## Dataset

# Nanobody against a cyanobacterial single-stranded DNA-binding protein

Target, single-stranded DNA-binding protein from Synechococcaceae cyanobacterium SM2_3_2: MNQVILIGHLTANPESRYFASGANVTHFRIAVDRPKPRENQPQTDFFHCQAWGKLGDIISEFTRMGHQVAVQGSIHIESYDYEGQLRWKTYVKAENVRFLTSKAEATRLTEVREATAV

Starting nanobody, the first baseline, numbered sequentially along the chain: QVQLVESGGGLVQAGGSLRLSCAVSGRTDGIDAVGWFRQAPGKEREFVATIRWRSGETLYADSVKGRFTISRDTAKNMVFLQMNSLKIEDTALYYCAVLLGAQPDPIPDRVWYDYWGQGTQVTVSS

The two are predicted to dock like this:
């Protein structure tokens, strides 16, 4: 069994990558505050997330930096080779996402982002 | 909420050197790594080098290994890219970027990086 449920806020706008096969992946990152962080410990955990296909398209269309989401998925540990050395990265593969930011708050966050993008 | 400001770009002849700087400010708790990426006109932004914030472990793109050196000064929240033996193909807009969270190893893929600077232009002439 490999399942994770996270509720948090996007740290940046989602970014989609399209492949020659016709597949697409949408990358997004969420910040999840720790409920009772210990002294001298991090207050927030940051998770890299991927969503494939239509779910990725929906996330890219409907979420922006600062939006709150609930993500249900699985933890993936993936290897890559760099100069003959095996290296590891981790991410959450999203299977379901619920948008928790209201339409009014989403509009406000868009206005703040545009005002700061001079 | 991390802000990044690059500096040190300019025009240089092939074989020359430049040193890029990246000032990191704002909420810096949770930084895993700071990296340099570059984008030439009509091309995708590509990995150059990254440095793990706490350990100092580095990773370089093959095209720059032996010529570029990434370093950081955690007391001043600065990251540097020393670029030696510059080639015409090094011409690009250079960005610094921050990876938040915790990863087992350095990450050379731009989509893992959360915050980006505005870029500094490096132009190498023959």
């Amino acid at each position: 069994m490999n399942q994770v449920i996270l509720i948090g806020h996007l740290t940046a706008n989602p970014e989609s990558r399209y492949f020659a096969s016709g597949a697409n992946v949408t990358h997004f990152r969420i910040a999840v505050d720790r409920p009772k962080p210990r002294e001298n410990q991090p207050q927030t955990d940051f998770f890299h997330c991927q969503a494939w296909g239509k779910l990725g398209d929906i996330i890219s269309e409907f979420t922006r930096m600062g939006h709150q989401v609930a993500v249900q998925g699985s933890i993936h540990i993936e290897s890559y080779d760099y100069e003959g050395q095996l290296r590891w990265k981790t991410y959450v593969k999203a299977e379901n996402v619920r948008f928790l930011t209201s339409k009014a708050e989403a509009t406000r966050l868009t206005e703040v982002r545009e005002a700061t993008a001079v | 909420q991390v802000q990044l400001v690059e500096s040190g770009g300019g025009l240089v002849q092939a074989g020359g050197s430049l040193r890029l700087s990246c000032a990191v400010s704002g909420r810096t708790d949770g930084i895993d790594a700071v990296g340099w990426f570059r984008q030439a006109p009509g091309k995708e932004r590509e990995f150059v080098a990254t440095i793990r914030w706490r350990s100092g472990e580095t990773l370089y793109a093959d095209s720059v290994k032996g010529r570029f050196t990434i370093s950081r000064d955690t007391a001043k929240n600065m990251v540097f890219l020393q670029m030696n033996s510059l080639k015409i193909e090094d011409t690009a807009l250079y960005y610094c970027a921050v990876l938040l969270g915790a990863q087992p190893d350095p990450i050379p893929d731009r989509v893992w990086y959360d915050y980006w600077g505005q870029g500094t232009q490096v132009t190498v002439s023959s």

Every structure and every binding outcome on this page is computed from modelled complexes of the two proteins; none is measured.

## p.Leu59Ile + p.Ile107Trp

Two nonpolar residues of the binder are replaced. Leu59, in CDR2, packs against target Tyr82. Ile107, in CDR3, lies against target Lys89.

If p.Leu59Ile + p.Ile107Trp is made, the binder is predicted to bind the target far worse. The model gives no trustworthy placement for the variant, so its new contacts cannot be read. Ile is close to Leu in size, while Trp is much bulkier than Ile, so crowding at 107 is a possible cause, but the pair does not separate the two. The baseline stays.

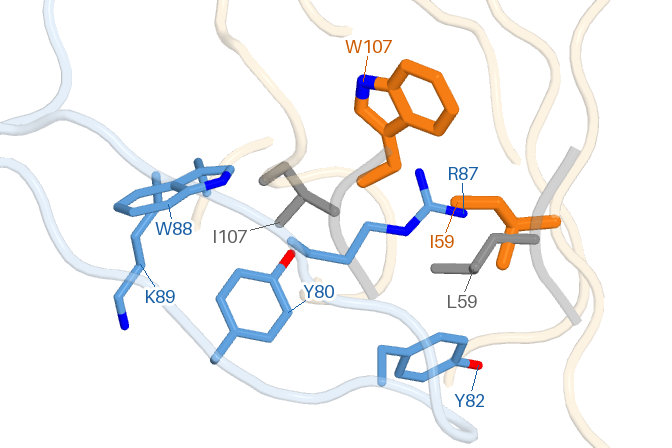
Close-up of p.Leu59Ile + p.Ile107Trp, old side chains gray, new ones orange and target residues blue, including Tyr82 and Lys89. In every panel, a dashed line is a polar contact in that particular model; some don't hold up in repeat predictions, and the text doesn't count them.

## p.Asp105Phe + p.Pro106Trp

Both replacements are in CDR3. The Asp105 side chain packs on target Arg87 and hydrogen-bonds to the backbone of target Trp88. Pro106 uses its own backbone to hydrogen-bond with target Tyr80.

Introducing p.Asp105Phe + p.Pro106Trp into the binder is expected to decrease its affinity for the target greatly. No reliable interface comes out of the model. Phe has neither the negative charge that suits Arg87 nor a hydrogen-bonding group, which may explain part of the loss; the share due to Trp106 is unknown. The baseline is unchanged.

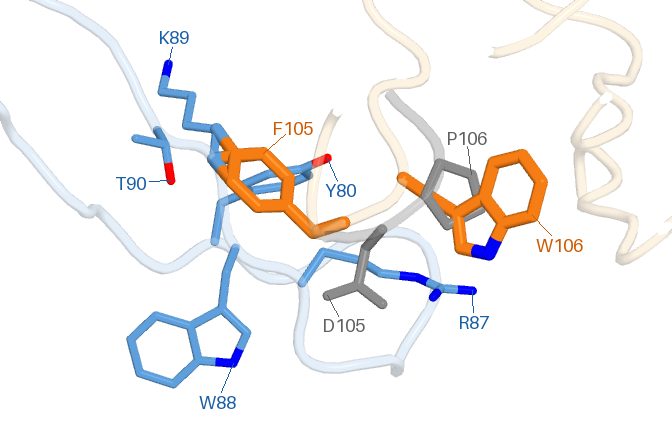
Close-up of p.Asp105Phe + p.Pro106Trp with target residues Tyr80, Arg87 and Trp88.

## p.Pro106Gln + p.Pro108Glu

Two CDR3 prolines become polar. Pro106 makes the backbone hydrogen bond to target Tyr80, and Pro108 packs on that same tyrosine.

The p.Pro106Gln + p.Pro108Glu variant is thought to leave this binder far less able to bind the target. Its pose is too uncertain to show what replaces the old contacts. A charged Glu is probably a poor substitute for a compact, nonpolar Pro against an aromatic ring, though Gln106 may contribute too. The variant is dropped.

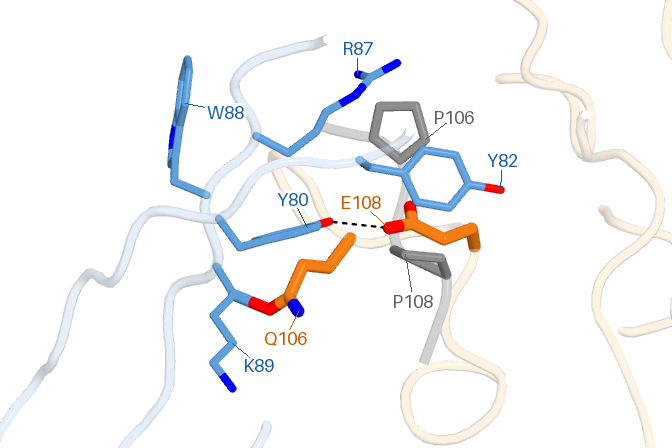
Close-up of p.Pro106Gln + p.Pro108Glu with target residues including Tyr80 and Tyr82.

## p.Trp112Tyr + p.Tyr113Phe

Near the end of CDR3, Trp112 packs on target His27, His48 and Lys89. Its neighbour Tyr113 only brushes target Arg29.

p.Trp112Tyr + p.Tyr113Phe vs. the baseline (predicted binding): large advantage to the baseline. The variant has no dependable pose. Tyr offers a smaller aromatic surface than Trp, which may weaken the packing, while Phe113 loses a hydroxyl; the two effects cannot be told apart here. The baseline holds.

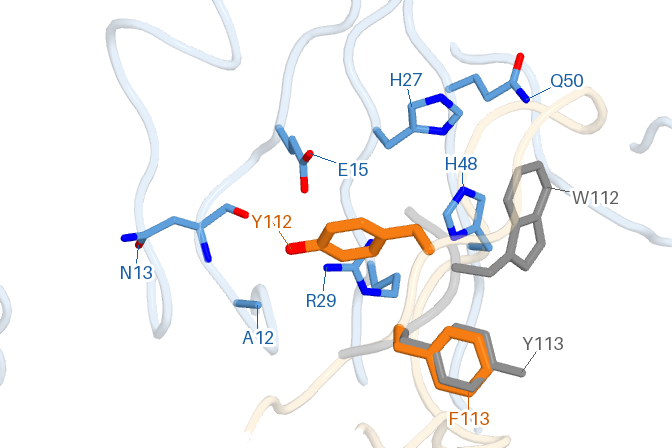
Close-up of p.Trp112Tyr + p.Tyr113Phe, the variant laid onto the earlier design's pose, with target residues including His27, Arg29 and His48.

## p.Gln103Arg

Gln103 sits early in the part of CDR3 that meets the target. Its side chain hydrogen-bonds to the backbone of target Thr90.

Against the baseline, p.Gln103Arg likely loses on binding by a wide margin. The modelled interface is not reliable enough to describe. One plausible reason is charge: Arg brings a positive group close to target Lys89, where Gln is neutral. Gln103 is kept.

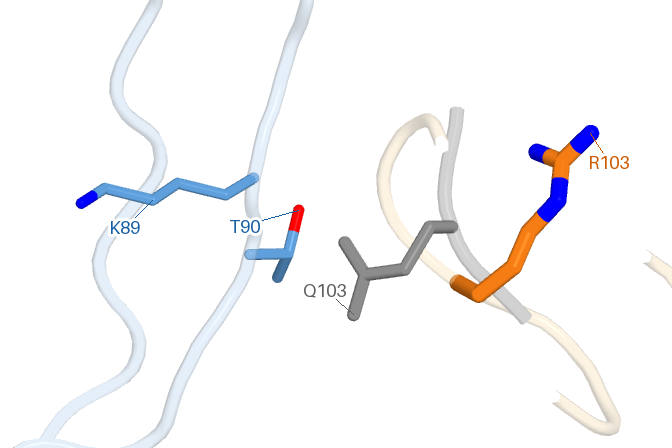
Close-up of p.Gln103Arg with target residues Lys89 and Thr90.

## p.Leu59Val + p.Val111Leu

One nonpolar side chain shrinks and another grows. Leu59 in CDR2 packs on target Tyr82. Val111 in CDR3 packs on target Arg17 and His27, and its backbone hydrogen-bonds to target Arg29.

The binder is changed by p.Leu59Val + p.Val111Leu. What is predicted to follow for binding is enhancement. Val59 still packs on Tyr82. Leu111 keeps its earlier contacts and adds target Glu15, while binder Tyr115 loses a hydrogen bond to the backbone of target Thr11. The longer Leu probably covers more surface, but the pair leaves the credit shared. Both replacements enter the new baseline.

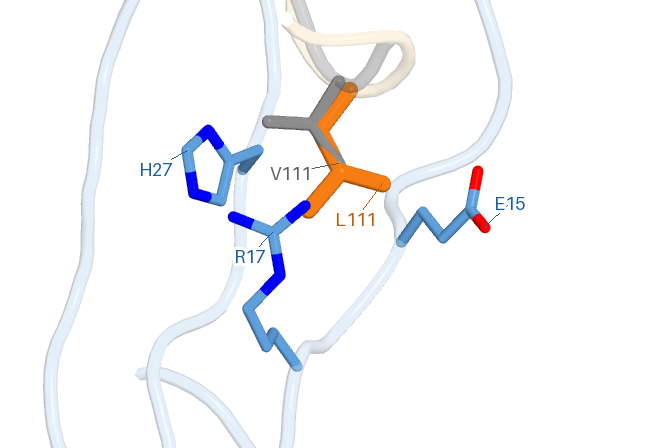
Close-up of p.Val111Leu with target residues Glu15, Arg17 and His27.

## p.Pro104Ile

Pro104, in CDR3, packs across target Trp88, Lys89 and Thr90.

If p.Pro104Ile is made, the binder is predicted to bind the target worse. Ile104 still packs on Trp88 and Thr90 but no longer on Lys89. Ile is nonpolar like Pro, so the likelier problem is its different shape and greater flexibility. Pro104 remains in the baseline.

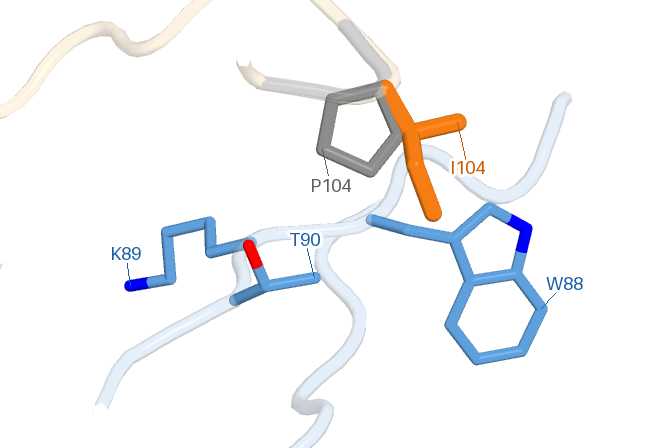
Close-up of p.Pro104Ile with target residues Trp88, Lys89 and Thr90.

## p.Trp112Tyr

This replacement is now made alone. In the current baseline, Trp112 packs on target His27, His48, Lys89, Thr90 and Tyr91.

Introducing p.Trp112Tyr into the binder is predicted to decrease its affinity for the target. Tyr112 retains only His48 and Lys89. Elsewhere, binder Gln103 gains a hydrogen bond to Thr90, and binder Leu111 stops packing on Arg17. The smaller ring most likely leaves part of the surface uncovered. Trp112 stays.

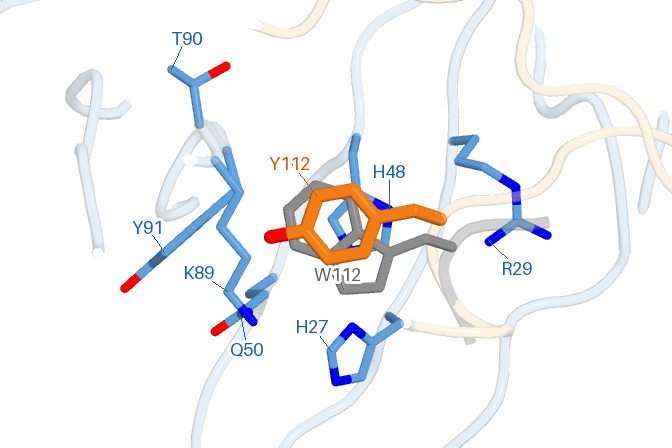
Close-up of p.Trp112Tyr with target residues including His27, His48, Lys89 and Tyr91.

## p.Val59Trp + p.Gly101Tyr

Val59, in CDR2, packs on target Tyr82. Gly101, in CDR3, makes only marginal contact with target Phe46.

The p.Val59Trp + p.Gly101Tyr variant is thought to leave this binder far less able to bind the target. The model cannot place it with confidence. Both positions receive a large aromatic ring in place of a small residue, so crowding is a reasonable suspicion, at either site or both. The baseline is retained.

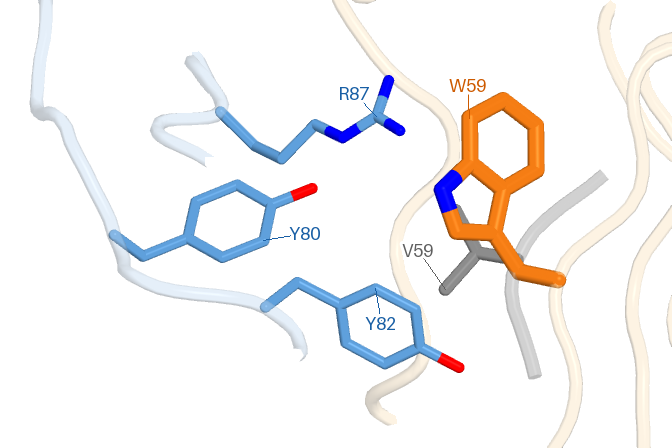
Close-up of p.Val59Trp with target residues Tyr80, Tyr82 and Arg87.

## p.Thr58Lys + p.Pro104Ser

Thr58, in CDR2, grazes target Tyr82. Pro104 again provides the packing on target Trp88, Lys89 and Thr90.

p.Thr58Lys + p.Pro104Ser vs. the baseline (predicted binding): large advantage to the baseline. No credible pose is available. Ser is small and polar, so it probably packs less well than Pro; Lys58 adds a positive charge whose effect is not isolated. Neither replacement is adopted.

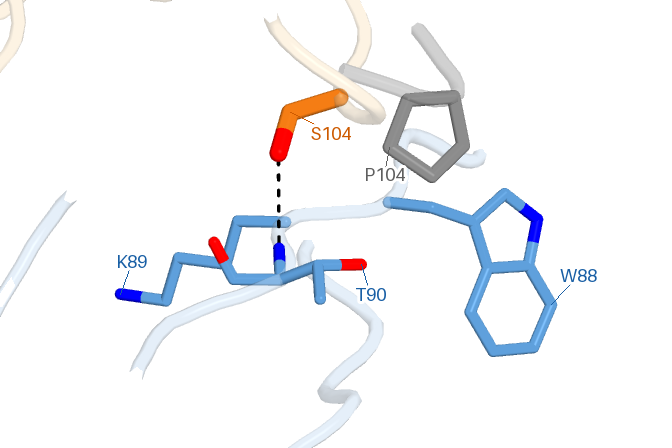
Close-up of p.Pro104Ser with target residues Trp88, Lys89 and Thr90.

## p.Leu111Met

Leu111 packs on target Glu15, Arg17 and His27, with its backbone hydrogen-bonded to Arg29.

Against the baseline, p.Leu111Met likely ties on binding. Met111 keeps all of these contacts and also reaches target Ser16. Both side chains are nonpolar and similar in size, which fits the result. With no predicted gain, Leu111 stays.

## Problem description
Going down the listing above, begin printing at the line with "## p.Pro104Ile" and finish with the line with "Pro104, in CDR3, packs", exactly as they appear.

## Answer for this exercise
## p.Pro104Ile

Pro104, in CDR3, packs across target Trp88, Lys89 and Thr90.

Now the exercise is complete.